• _What is needed_:
What is needed is an exact copy of the records, with the images left out.

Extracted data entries
-- Opening Marker --

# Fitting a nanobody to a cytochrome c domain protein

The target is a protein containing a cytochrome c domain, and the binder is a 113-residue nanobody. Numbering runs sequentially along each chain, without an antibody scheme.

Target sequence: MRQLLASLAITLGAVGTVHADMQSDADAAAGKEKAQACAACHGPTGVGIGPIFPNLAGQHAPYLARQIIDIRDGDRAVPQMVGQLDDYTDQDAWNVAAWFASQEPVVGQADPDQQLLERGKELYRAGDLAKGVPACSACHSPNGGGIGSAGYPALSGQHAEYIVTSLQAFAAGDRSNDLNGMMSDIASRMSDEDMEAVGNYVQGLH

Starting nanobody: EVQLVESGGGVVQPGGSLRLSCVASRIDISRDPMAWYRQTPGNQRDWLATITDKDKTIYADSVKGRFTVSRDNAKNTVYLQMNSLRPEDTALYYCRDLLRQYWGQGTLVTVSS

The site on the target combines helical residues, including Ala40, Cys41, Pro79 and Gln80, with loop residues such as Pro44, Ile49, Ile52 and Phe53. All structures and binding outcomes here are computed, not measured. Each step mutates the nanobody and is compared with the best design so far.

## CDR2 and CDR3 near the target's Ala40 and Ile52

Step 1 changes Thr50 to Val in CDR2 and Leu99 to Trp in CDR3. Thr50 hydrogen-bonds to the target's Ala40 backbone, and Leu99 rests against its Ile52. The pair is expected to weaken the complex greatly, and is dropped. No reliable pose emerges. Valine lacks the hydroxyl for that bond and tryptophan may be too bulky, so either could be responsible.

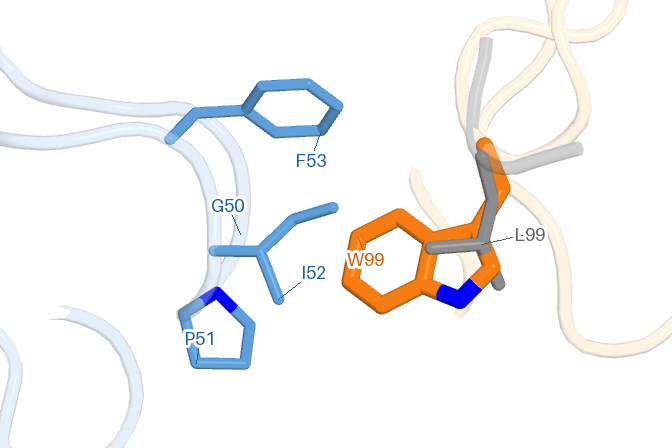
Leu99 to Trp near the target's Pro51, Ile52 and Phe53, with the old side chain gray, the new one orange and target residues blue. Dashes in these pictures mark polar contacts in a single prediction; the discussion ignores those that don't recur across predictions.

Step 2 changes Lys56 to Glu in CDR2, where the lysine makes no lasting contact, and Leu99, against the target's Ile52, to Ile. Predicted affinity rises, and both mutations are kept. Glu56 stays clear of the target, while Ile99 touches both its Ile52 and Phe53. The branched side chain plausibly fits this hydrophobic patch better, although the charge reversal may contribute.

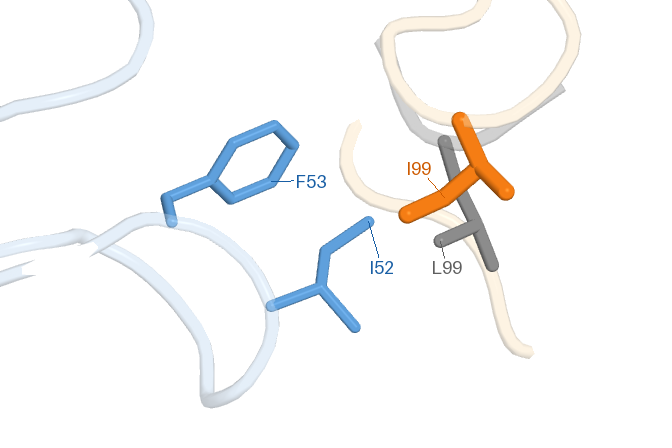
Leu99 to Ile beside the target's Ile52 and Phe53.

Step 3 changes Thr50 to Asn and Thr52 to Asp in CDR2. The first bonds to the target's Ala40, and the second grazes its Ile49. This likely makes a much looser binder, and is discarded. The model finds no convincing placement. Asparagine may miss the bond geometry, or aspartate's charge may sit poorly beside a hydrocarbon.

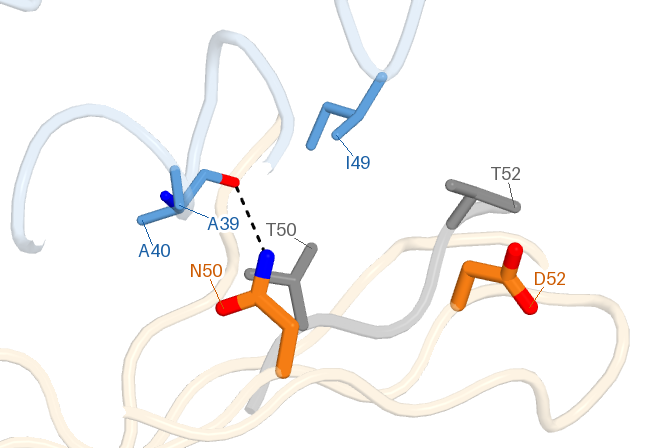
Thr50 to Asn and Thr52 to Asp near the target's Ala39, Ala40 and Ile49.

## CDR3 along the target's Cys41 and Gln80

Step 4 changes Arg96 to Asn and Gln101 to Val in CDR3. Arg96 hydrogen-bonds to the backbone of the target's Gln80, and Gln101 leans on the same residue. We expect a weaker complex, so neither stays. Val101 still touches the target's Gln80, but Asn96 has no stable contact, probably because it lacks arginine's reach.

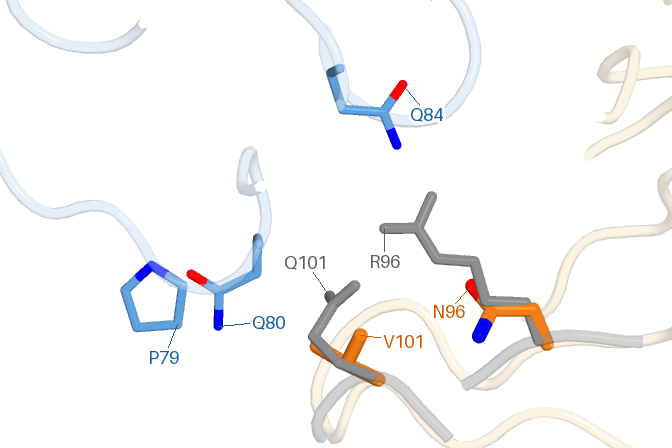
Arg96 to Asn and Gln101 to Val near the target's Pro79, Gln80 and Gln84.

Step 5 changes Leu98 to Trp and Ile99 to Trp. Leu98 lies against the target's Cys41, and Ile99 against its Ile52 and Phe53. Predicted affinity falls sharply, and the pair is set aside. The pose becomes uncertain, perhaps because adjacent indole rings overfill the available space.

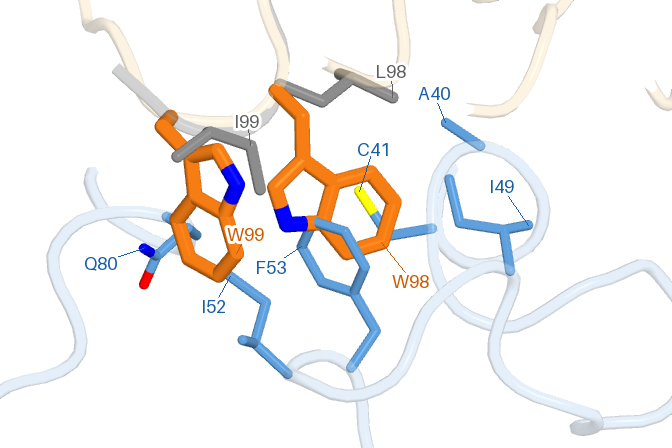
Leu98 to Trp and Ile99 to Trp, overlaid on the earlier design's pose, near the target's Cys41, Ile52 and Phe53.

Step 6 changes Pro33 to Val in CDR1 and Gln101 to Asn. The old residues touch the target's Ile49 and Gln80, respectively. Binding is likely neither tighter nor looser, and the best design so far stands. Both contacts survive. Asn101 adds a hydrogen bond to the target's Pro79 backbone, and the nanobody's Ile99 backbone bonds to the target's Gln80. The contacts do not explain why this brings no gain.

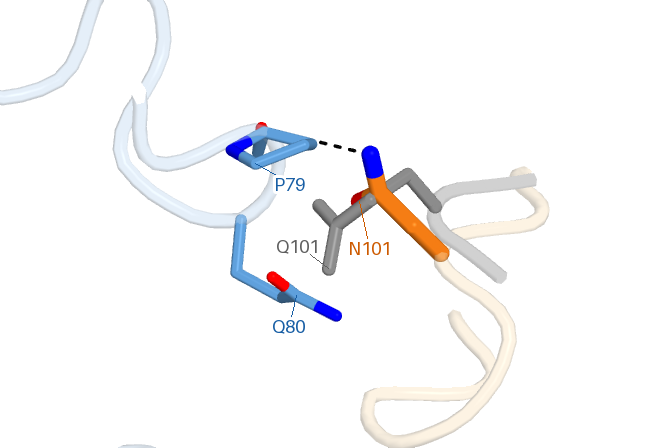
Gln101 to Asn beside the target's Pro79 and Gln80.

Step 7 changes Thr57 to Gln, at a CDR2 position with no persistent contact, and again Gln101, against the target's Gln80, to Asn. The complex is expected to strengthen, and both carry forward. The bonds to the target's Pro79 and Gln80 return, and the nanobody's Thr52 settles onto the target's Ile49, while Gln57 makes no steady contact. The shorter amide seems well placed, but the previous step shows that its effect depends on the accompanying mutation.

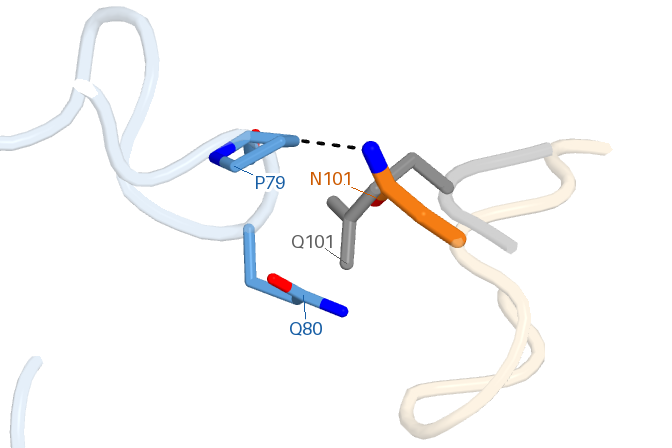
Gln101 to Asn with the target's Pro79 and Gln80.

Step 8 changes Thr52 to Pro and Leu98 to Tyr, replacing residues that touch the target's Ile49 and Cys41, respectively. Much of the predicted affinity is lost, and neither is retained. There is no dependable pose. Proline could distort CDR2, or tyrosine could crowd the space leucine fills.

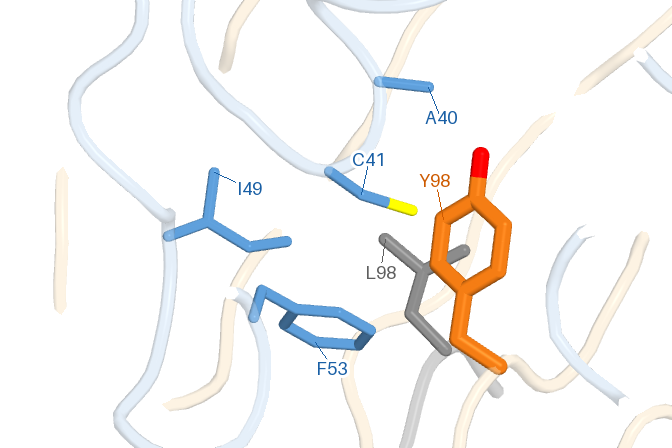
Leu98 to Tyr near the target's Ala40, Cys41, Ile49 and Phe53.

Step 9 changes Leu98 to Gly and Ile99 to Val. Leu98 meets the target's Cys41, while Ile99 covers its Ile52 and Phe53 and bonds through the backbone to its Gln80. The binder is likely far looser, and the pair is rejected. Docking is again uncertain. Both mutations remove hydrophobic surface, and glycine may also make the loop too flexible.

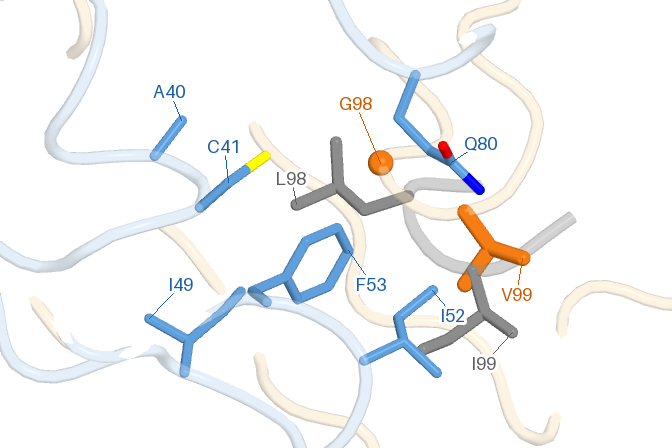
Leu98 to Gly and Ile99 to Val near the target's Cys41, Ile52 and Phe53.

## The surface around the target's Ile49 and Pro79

-- Closing Marker --

• _Written solution_:
# Fitting a nanobody to a cytochrome c domain protein

The target is a protein containing a cytochrome c domain, and the binder is a 113-residue nanobody. Numbering runs sequentially along each chain, without an antibody scheme.

Target sequence: MRQLLASLAITLGAVGTVHADMQSDADAAAGKEKAQACAACHGPTGVGIGPIFPNLAGQHAPYLARQIIDIRDGDRAVPQMVGQLDDYTDQDAWNVAAWFASQEPVVGQADPDQQLLERGKELYRAGDLAKGVPACSACHSPNGGGIGSAGYPALSGQHAEYIVTSLQAFAAGDRSNDLNGMMSDIASRMSDEDMEAVGNYVQGLH

Starting nanobody: EVQLVESGGGVVQPGGSLRLSCVASRIDISRDPMAWYRQTPGNQRDWLATITDKDKTIYADSVKGRFTVSRDNAKNTVYLQMNSLRPEDTALYYCRDLLRQYWGQGTLVTVSS

The site on the target combines helical residues, including Ala40, Cys41, Pro79 and Gln80, with loop residues such as Pro44, Ile49, Ile52 and Phe53. All structures and binding outcomes here are computed, not measured. Each step mutates the nanobody and is compared with the best design so far.

## CDR2 and CDR3 near the target's Ala40 and Ile52

Step 1 changes Thr50 to Val in CDR2 and Leu99 to Trp in CDR3. Thr50 hydrogen-bonds to the target's Ala40 backbone, and Leu99 rests against its Ile52. The pair is expected to weaken the complex greatly, and is dropped. No reliable pose emerges. Valine lacks the hydroxyl for that bond and tryptophan may be too bulky, so either could be responsible.

Leu99 to Trp near the target's Pro51, Ile52 and Phe53, with the old side chain gray, the new one orange and target residues blue. Dashes in these pictures mark polar contacts in a single prediction; the discussion ignores those that don't recur across predictions.

Step 2 changes Lys56 to Glu in CDR2, where the lysine makes no lasting contact, and Leu99, against the target's Ile52, to Ile. Predicted affinity rises, and both mutations are kept. Glu56 stays clear of the target, while Ile99 touches both its Ile52 and Phe53. The branched side chain plausibly fits this hydrophobic patch better, although the charge reversal may contribute.

Leu99 to Ile beside the target's Ile52 and Phe53.

Step 3 changes Thr50 to Asn and Thr52 to Asp in CDR2. The first bonds to the target's Ala40, and the second grazes its Ile49. This likely makes a much looser binder, and is discarded. The model finds no convincing placement. Asparagine may miss the bond geometry, or aspartate's charge may sit poorly beside a hydrocarbon.

Thr50 to Asn and Thr52 to Asp near the target's Ala39, Ala40 and Ile49.

## CDR3 along the target's Cys41 and Gln80

Step 4 changes Arg96 to Asn and Gln101 to Val in CDR3. Arg96 hydrogen-bonds to the backbone of the target's Gln80, and Gln101 leans on the same residue. We expect a weaker complex, so neither stays. Val101 still touches the target's Gln80, but Asn96 has no stable contact, probably because it lacks arginine's reach.

Arg96 to Asn and Gln101 to Val near the target's Pro79, Gln80 and Gln84.

Step 5 changes Leu98 to Trp and Ile99 to Trp. Leu98 lies against the target's Cys41, and Ile99 against its Ile52 and Phe53. Predicted affinity falls sharply, and the pair is set aside. The pose becomes uncertain, perhaps because adjacent indole rings overfill the available space.

Leu98 to Trp and Ile99 to Trp, overlaid on the earlier design's pose, near the target's Cys41, Ile52 and Phe53.

Step 6 changes Pro33 to Val in CDR1 and Gln101 to Asn. The old residues touch the target's Ile49 and Gln80, respectively. Binding is likely neither tighter nor looser, and the best design so far stands. Both contacts survive. Asn101 adds a hydrogen bond to the target's Pro79 backbone, and the nanobody's Ile99 backbone bonds to the target's Gln80. The contacts do not explain why this brings no gain.

Gln101 to Asn beside the target's Pro79 and Gln80.

Step 7 changes Thr57 to Gln, at a CDR2 position with no persistent contact, and again Gln101, against the target's Gln80, to Asn. The complex is expected to strengthen, and both carry forward. The bonds to the target's Pro79 and Gln80 return, and the nanobody's Thr52 settles onto the target's Ile49, while Gln57 makes no steady contact. The shorter amide seems well placed, but the previous step shows that its effect depends on the accompanying mutation.

Gln101 to Asn with the target's Pro79 and Gln80.

Step 8 changes Thr52 to Pro and Leu98 to Tyr, replacing residues that touch the target's Ile49 and Cys41, respectively. Much of the predicted affinity is lost, and neither is retained. There is no dependable pose. Proline could distort CDR2, or tyrosine could crowd the space leucine fills.

Leu98 to Tyr near the target's Ala40, Cys41, Ile49 and Phe53.

Step 9 changes Leu98 to Gly and Ile99 to Val. Leu98 meets the target's Cys41, while Ile99 covers its Ile52 and Phe53 and bonds through the backbone to its Gln80. The binder is likely far looser, and the pair is rejected. Docking is again uncertain. Both mutations remove hydrophobic surface, and glycine may also make the loop too flexible.

Leu98 to Gly and Ile99 to Val near the target's Cys41, Ile52 and Phe53.

## The surface around the target's Ile49 and Pro79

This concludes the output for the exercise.